Records from a collection —
++++++
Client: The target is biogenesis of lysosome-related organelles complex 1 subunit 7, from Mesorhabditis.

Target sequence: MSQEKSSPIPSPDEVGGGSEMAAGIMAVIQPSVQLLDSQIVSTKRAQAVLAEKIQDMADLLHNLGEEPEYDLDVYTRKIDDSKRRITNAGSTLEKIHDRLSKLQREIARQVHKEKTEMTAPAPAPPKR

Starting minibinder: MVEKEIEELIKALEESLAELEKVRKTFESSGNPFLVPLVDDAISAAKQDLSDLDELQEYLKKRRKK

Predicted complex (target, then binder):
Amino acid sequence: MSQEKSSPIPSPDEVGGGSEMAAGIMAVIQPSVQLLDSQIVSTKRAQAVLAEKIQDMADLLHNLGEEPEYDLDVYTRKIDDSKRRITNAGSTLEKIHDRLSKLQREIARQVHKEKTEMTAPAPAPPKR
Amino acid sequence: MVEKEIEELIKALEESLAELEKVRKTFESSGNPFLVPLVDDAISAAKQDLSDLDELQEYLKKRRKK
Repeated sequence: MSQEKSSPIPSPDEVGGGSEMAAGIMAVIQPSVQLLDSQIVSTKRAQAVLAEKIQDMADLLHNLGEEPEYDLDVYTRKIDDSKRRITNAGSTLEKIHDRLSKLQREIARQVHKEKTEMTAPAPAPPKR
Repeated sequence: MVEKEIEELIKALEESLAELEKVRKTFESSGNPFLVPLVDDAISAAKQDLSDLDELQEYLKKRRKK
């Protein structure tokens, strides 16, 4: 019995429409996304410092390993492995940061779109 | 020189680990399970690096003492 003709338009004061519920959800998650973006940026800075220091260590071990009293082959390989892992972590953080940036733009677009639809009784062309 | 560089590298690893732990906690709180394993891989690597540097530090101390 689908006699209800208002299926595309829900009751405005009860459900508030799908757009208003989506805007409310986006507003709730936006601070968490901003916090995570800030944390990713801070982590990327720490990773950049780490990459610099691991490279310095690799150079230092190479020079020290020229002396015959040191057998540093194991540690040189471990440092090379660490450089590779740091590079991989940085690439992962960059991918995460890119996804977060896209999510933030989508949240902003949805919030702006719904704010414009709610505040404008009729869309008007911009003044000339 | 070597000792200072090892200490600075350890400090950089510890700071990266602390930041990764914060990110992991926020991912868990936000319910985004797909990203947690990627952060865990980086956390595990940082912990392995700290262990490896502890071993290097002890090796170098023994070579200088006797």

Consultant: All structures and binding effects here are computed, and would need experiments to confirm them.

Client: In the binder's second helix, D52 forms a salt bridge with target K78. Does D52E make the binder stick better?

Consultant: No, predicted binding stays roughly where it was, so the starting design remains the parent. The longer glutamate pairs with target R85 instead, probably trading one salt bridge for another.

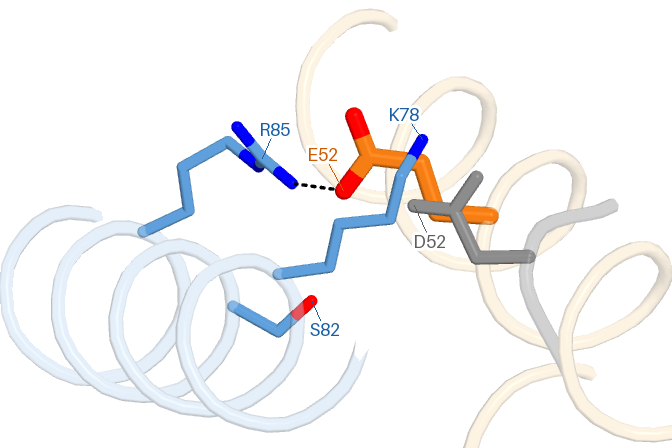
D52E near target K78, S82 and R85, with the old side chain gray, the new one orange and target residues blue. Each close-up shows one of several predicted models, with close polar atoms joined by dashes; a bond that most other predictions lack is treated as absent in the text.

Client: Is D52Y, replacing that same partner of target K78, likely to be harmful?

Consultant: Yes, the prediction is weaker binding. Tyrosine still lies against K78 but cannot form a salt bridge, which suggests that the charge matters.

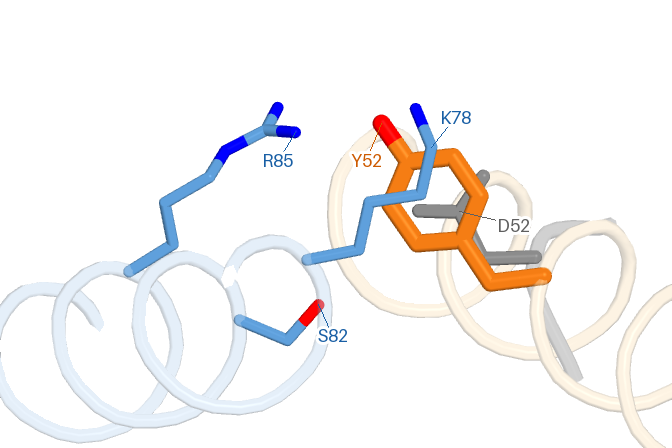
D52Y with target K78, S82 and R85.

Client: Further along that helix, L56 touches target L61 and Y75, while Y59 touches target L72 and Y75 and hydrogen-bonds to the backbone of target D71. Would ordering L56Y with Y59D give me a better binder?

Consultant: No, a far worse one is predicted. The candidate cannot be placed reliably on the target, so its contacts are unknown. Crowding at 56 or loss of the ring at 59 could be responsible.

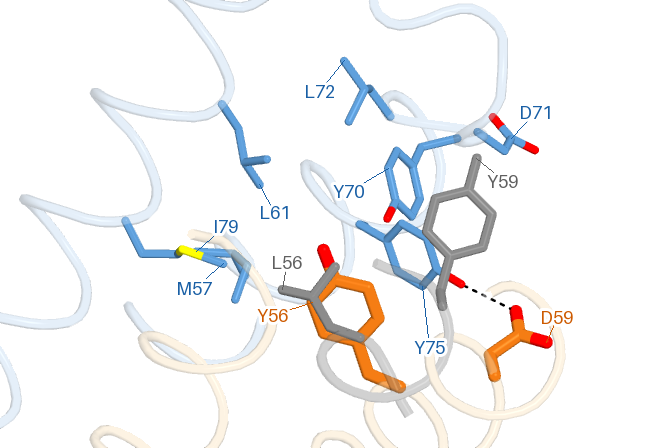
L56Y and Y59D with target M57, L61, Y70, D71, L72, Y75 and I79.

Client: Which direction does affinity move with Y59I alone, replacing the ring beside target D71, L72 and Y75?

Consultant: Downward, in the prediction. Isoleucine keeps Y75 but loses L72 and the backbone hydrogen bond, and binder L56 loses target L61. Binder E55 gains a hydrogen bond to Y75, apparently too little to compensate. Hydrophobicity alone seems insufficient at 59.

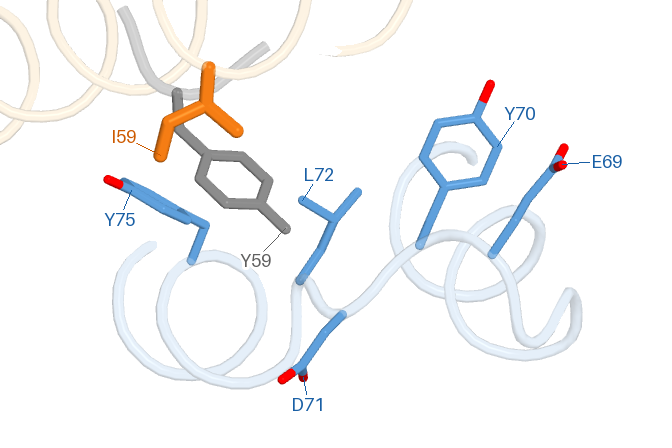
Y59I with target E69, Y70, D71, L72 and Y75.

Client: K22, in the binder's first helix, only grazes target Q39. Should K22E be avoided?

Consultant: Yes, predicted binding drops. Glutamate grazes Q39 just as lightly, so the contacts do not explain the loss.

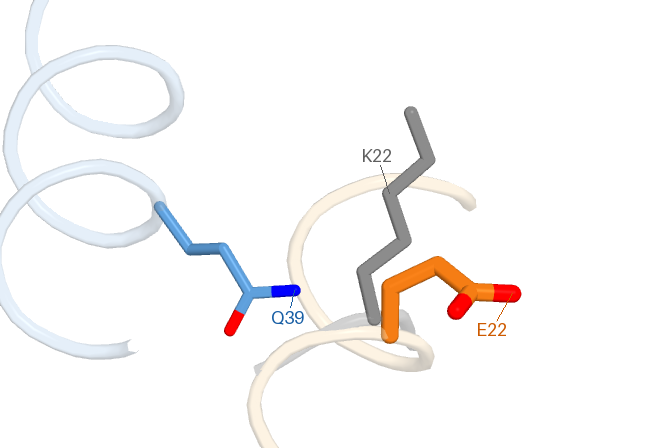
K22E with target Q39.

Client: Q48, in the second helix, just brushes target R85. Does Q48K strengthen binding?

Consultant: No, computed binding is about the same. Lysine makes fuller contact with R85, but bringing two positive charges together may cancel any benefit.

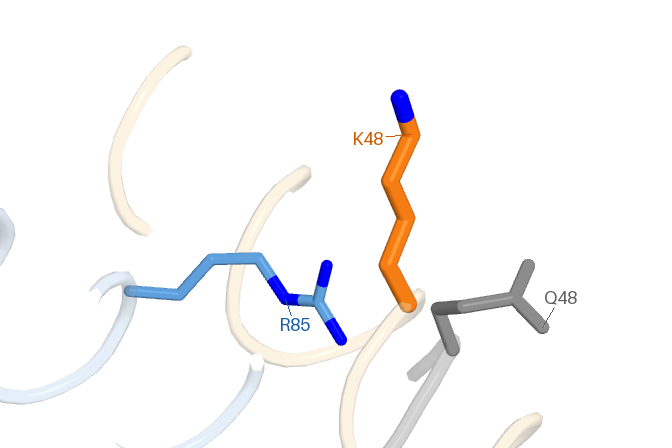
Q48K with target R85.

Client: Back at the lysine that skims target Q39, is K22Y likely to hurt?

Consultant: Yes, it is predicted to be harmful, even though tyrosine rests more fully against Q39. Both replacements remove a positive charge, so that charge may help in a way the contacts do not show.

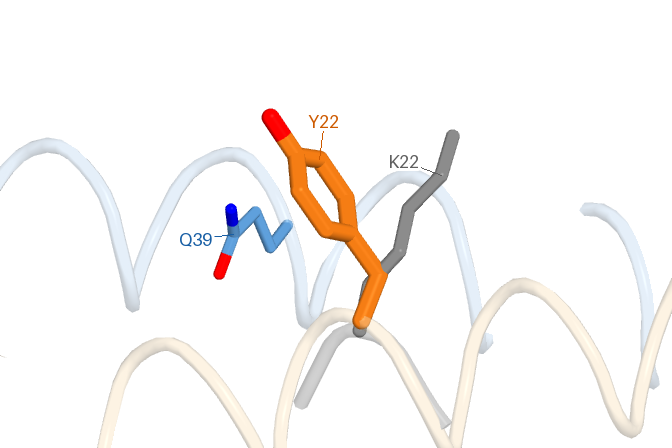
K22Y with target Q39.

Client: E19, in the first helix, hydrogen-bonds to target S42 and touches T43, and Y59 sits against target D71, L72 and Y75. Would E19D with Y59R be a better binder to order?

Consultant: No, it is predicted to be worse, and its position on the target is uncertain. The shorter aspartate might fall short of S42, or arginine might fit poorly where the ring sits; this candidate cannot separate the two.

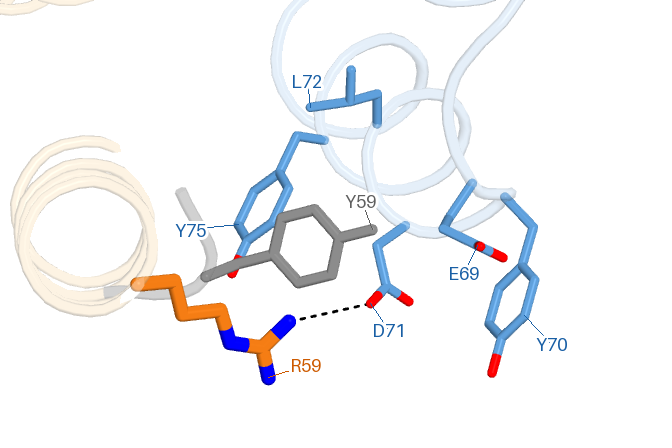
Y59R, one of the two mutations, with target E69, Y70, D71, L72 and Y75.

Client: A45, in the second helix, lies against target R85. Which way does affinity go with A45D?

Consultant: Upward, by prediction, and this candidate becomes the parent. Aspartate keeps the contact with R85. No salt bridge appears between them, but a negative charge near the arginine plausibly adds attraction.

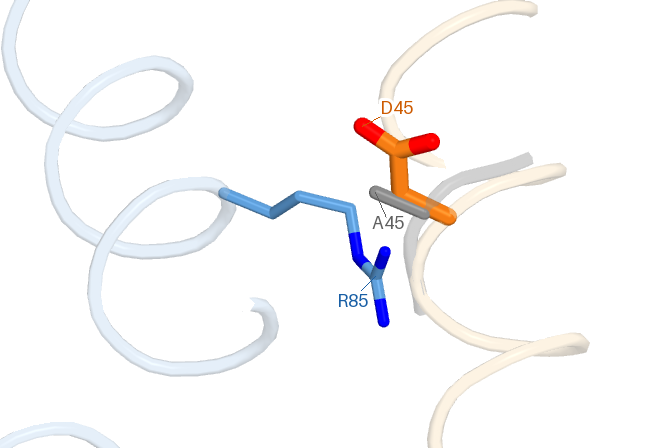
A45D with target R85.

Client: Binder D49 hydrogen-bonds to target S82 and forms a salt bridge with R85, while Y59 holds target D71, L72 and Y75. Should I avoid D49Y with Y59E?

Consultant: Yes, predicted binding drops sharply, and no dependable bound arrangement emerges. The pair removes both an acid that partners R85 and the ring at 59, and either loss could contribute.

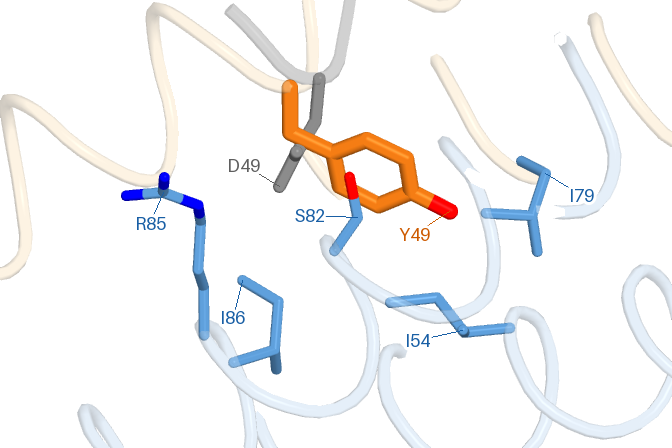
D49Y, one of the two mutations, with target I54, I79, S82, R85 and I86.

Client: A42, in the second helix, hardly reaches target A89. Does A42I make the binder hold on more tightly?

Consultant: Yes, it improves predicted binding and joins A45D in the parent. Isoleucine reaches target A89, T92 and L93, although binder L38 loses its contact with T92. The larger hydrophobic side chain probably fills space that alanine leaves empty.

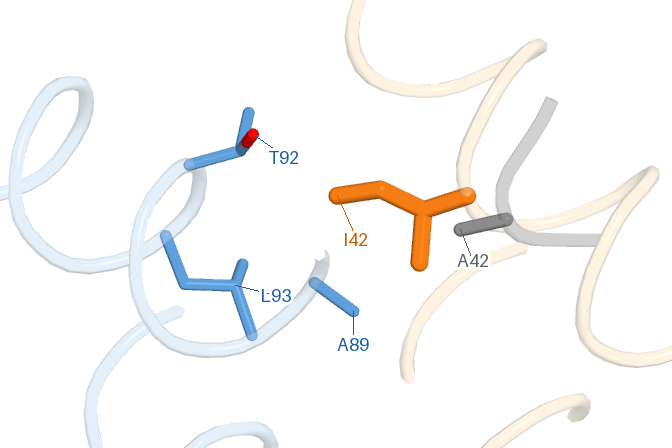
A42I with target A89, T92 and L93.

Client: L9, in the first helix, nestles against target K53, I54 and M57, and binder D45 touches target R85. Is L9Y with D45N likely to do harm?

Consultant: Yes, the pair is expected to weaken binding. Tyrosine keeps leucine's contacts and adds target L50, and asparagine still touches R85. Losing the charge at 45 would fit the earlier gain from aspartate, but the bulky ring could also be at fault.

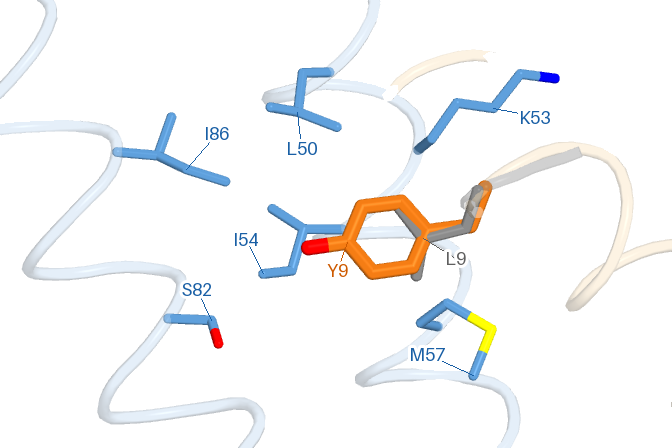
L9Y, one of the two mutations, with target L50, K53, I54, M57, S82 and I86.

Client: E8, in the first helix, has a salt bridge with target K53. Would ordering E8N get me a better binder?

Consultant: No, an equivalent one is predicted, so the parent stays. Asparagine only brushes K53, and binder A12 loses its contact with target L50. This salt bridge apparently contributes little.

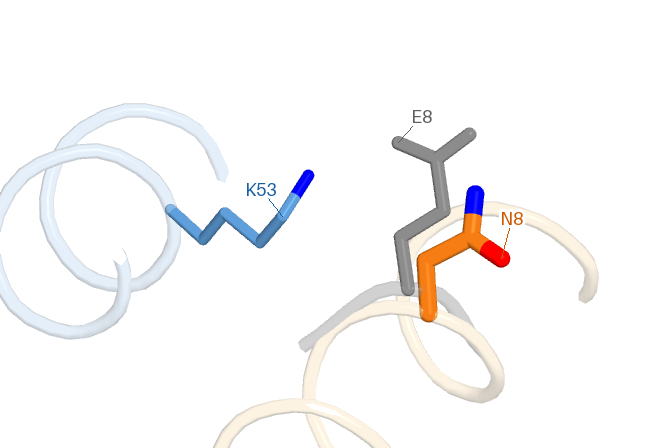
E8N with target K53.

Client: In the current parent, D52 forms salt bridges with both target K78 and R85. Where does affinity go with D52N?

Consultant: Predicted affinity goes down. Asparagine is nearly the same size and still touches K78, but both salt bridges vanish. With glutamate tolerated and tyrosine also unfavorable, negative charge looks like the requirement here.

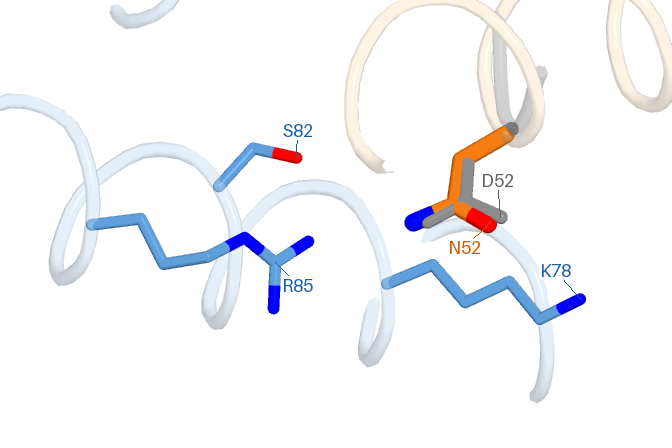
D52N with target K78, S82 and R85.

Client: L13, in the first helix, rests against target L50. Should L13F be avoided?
++++++
Exercise description — From the records above, transcribe only the stretch from the line with "Consultant: Yes, predicted binding drops." through the line with "K22Y with target Q39.", keeping both ends. Omit pictures.

Written answer —
Consultant: Yes, predicted binding drops. Glutamate grazes Q39 just as lightly, so the contacts do not explain the loss.

K22E with target Q39.

Client: Q48, in the second helix, just brushes target R85. Does Q48K strengthen binding?

Consultant: No, computed binding is about the same. Lysine makes fuller contact with R85, but bringing two positive charges together may cancel any benefit.

Q48K with target R85.

Client: Back at the lysine that skims target Q39, is K22Y likely to hurt?

Consultant: Yes, it is predicted to be harmful, even though tyrosine rests more fully against Q39. Both replacements remove a positive charge, so that charge may help in a way the contacts do not show.

K22Y with target Q39.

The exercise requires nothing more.